Witnesses have many examples of medical personnel warning that they will die without blood - only to be proven wrong. Avila's committee fields about 200 such calls a year.
Pregnant with twins, Cristina Cortez went to a large Los Angeles hospital with premature contractions and a hemoglobin level of 7.8. Without blood, the doctors said, she and the babies would die. They put her on iron supplements, which barely raised her hemoglobin in a week. The medical staff tried to talk her out of transferring to another hospital, warning that her treatment would be no different. But she went to Fountain Valley, where Dr. Vinod Malhotra, the director of the hospital's bloodless program, put her on intravenous iron, Epogen and prenatal vitamins, aware that the babies were absorbing the iron first. She delivered two healthy baby girls - one vaginally, the other by Caesarean (the cord was wrapped around her neck) - without any transfusions. At delivery Cortez's hemoglobin level went as low as 6, but doctors maintained the iron supplementation, and she left the hospital in four days.
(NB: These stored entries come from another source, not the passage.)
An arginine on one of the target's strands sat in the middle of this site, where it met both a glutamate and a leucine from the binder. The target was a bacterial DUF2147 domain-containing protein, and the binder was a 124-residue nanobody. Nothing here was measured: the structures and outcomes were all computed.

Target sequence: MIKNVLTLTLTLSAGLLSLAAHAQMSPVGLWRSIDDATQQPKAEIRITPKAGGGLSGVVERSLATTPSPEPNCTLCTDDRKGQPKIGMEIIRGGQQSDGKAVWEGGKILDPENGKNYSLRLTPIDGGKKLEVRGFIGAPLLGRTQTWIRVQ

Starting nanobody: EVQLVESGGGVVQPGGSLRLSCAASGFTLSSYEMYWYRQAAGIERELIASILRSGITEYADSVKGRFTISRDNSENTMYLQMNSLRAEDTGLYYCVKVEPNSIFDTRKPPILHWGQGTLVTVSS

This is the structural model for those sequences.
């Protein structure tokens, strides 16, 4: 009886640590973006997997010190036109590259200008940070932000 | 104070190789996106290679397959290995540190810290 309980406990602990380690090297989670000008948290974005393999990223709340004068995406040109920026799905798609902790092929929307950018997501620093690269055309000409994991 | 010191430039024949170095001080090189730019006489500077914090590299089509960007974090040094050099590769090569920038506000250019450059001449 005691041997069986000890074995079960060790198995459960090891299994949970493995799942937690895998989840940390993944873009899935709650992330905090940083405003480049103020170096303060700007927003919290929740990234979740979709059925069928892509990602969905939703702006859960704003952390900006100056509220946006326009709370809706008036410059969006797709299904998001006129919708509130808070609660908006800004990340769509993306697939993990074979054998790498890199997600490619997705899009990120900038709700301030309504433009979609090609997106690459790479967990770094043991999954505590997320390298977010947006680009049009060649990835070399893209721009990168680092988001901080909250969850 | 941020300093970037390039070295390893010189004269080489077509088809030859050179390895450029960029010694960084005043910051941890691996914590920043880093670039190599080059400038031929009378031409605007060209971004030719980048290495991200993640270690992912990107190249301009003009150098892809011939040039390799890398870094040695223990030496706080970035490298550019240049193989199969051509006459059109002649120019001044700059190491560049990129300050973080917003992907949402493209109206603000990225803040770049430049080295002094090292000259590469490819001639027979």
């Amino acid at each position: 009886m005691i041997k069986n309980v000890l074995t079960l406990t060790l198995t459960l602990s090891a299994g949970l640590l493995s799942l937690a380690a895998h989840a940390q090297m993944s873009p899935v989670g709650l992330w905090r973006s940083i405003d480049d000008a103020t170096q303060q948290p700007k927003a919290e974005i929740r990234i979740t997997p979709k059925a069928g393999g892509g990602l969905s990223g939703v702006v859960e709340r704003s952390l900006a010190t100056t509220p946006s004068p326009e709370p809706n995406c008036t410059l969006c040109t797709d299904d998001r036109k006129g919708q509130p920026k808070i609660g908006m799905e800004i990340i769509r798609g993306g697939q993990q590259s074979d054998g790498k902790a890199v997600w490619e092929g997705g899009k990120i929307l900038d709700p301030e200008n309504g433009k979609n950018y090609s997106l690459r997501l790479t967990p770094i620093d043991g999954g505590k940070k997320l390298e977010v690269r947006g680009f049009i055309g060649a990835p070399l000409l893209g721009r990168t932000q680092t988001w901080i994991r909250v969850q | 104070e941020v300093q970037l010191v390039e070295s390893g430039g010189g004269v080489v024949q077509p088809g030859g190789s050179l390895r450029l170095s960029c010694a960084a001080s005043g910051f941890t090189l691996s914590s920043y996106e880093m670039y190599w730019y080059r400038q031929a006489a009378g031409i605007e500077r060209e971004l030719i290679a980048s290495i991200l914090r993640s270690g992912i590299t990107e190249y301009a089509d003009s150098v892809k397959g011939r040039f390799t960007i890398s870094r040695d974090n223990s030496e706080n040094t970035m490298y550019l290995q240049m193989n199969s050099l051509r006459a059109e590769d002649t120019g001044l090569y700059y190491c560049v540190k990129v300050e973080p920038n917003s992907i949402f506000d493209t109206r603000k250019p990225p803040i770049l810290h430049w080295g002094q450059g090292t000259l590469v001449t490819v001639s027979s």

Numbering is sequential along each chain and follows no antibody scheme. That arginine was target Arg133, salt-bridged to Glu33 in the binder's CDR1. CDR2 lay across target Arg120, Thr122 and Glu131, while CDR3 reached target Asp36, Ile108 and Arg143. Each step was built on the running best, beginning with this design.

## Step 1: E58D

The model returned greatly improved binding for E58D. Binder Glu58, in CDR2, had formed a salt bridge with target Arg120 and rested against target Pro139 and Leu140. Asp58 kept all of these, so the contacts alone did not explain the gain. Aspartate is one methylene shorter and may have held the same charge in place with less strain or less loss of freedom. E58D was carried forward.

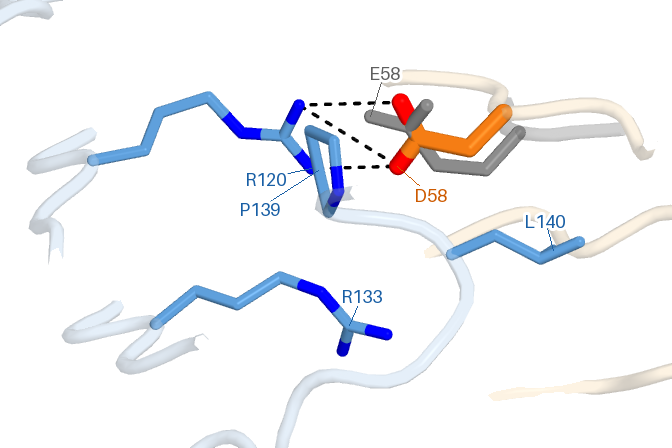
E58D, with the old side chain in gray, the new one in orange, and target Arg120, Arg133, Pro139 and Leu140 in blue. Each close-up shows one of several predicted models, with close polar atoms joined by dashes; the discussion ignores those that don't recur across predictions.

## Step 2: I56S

Staffers at Fountain Valley Regional Hospital jokingly refer to suit-clad members of the liaison and patient-visitation committees as the "Witness Protection" program. They roam the halls, meet with doctors and sometimes observe surgeries. Although few have formal medical training, they are well-informed on medical issues, some doctors say. "They know every argument we're going to make and always have an alternative," said Dr. Andy Plisko, an anesthesiologist.